Your instructions - What you return should be only the lines in the entries below between the one holding "W58Y beside target" and the one holding "G54H beside target", ends included, with every picture left out.

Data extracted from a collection
_ _ _

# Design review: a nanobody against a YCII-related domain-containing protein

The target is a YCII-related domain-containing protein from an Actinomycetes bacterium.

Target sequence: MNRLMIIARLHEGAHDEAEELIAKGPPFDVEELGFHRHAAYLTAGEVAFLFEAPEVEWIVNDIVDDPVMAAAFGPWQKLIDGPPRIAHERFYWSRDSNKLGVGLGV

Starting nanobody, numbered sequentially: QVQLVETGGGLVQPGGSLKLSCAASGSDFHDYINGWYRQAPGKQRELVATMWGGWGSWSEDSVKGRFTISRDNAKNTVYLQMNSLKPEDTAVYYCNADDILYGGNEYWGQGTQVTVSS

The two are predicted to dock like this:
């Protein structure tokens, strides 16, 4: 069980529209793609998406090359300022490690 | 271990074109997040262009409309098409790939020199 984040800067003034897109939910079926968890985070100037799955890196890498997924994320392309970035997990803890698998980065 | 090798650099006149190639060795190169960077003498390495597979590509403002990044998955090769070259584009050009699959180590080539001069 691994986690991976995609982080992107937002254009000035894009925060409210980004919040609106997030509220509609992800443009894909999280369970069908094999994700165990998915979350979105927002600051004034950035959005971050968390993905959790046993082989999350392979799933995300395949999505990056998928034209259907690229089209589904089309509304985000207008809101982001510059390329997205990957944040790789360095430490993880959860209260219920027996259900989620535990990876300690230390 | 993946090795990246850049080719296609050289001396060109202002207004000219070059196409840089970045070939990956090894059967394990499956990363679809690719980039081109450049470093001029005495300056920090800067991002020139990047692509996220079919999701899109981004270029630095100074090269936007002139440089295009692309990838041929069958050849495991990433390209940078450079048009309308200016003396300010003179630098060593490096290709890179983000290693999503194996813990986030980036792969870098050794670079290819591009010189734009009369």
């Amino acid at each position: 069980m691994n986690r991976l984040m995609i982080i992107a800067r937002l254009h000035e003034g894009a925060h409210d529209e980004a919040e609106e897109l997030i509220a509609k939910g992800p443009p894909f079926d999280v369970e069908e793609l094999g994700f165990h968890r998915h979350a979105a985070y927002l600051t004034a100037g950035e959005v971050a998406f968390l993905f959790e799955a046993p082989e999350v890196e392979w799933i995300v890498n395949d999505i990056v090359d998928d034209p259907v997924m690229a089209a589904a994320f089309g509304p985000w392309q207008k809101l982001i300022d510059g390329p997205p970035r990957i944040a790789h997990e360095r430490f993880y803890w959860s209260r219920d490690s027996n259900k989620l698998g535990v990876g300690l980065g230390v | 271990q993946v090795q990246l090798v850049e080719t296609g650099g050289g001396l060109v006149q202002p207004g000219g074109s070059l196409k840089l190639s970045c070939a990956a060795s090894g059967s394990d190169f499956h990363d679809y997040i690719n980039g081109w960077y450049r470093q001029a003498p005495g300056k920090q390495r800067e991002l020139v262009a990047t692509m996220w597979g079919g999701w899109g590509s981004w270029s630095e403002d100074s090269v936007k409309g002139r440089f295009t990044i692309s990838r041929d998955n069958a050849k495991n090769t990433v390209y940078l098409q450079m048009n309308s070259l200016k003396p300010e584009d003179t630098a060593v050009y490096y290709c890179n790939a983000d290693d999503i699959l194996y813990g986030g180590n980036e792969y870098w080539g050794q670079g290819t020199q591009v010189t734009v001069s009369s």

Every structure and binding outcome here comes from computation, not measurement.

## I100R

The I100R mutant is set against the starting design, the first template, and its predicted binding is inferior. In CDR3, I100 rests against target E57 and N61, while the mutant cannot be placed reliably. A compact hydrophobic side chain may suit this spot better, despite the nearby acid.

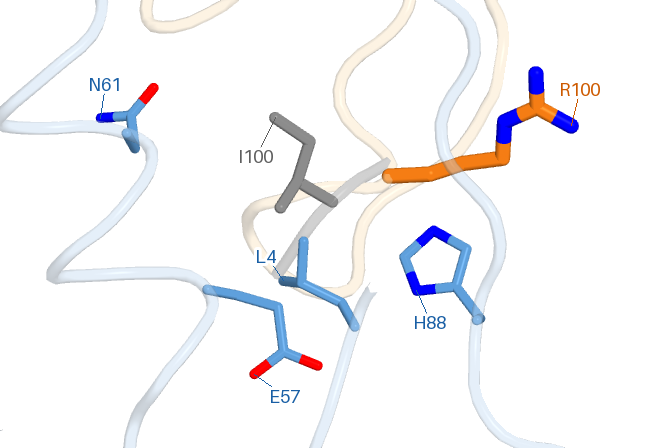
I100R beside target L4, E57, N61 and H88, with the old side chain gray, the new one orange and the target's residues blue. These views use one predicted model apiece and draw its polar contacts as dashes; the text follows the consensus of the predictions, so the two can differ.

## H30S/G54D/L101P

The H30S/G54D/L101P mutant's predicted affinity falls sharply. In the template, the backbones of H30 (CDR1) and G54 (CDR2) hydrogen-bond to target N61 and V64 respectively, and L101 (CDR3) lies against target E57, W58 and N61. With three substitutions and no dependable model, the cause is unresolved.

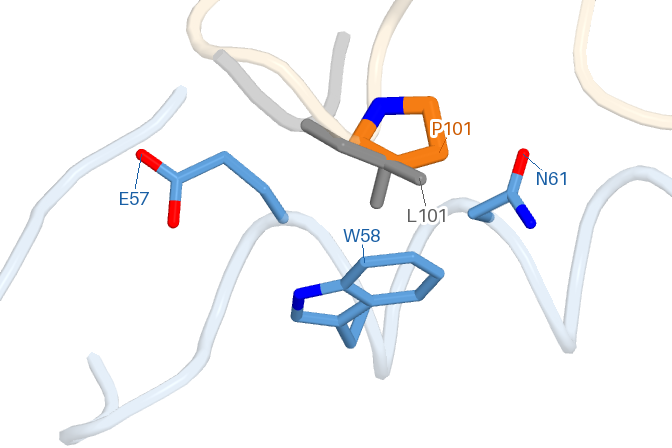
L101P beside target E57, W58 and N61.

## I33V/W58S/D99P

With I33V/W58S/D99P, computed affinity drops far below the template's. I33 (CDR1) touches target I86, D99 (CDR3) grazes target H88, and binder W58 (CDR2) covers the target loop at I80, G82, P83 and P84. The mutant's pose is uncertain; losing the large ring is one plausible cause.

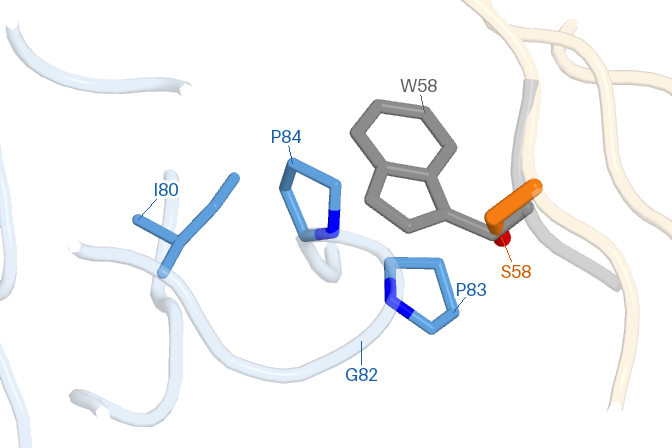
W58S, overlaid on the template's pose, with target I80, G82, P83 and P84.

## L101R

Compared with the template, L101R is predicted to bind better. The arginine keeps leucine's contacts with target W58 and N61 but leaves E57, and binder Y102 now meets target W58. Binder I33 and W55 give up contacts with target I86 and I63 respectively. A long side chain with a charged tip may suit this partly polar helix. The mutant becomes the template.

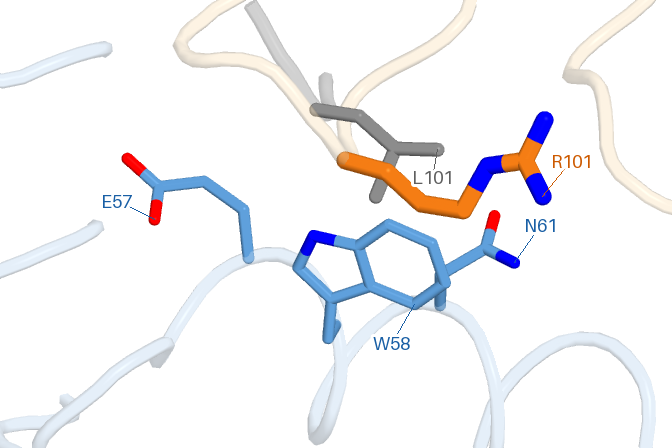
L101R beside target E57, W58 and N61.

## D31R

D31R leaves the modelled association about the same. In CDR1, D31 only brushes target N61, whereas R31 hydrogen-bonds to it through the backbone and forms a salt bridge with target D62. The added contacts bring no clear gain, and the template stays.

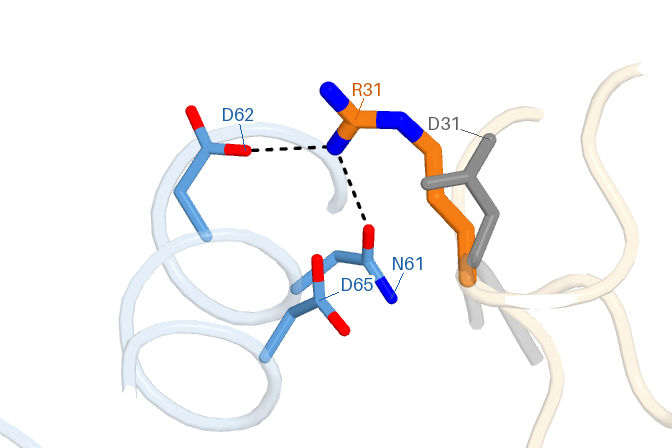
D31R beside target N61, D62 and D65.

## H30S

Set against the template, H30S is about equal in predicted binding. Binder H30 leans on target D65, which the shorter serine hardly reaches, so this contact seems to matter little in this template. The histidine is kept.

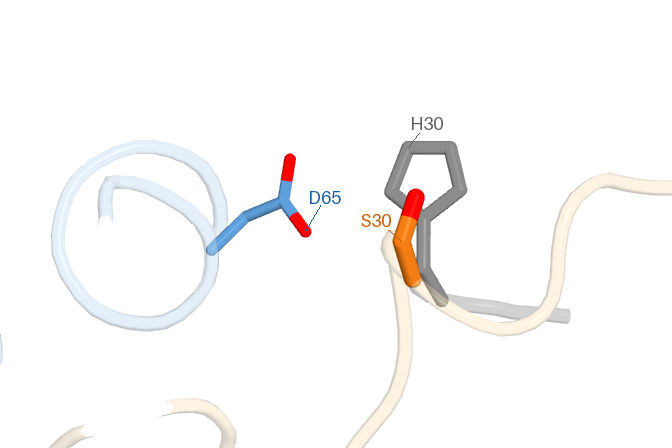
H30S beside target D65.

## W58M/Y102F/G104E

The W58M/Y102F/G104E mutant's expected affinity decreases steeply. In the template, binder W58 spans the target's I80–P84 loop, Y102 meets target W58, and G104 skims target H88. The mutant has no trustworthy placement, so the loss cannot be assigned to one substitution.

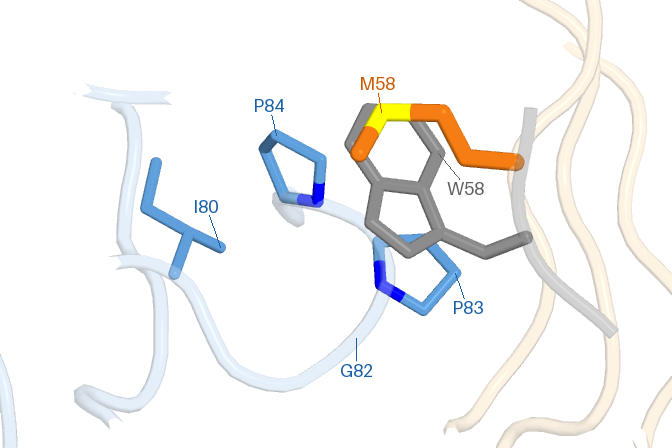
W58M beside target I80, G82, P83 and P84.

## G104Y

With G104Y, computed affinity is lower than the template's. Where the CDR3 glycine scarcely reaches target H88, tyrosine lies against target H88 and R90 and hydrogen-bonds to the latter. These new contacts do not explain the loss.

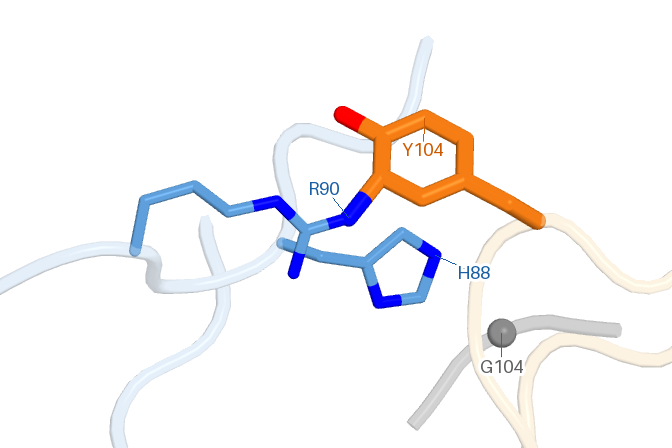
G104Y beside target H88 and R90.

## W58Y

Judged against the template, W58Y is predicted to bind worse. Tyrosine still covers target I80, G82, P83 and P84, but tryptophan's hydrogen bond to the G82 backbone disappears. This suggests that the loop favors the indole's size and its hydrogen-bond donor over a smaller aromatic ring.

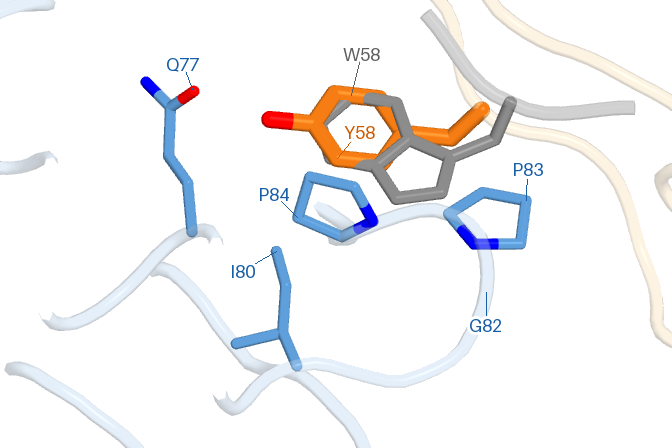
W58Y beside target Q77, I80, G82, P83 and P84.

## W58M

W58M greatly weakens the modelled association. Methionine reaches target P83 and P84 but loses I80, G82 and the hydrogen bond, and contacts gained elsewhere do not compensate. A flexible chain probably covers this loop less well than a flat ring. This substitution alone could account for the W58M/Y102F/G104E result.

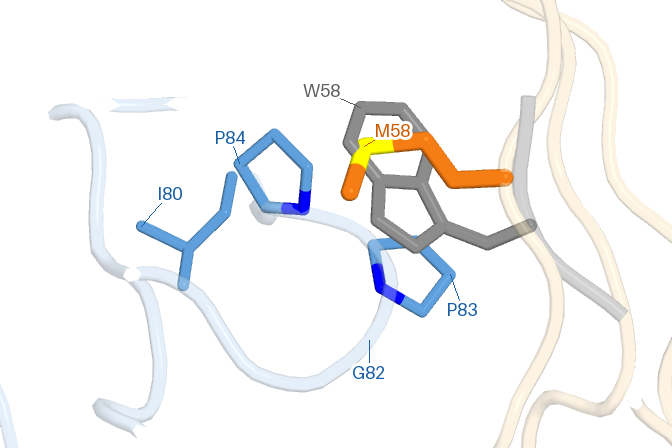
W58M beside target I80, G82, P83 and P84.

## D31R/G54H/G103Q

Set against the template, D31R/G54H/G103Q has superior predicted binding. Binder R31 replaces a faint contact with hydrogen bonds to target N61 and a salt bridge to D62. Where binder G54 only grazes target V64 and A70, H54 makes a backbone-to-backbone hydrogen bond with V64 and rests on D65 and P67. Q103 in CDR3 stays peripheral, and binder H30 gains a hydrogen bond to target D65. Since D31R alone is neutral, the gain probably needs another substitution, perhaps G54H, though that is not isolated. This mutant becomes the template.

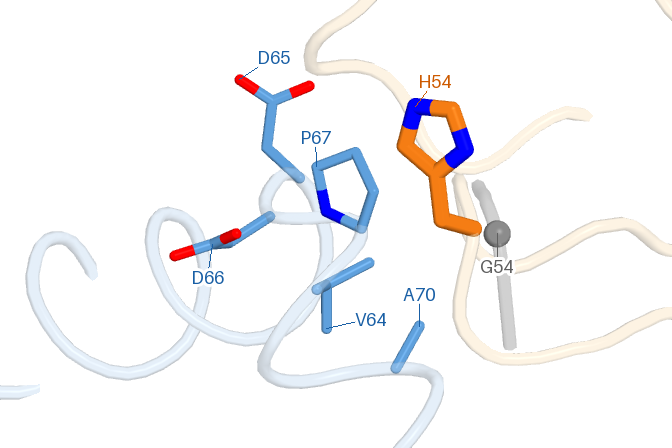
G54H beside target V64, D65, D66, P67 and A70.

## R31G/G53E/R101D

_ _ _

Answer space -
W58Y beside target Q77, I80, G82, P83 and P84.

## W58M

W58M greatly weakens the modelled association. Methionine reaches target P83 and P84 but loses I80, G82 and the hydrogen bond, and contacts gained elsewhere do not compensate. A flexible chain probably covers this loop less well than a flat ring. This substitution alone could account for the W58M/Y102F/G104E result.

W58M beside target I80, G82, P83 and P84.

## D31R/G54H/G103Q

Set against the template, D31R/G54H/G103Q has superior predicted binding. Binder R31 replaces a faint contact with hydrogen bonds to target N61 and a salt bridge to D62. Where binder G54 only grazes target V64 and A70, H54 makes a backbone-to-backbone hydrogen bond with V64 and rests on D65 and P67. Q103 in CDR3 stays peripheral, and binder H30 gains a hydrogen bond to target D65. Since D31R alone is neutral, the gain probably needs another substitution, perhaps G54H, though that is not isolated. This mutant becomes the template.

G54H beside target V64, D65, D66, P67 and A70.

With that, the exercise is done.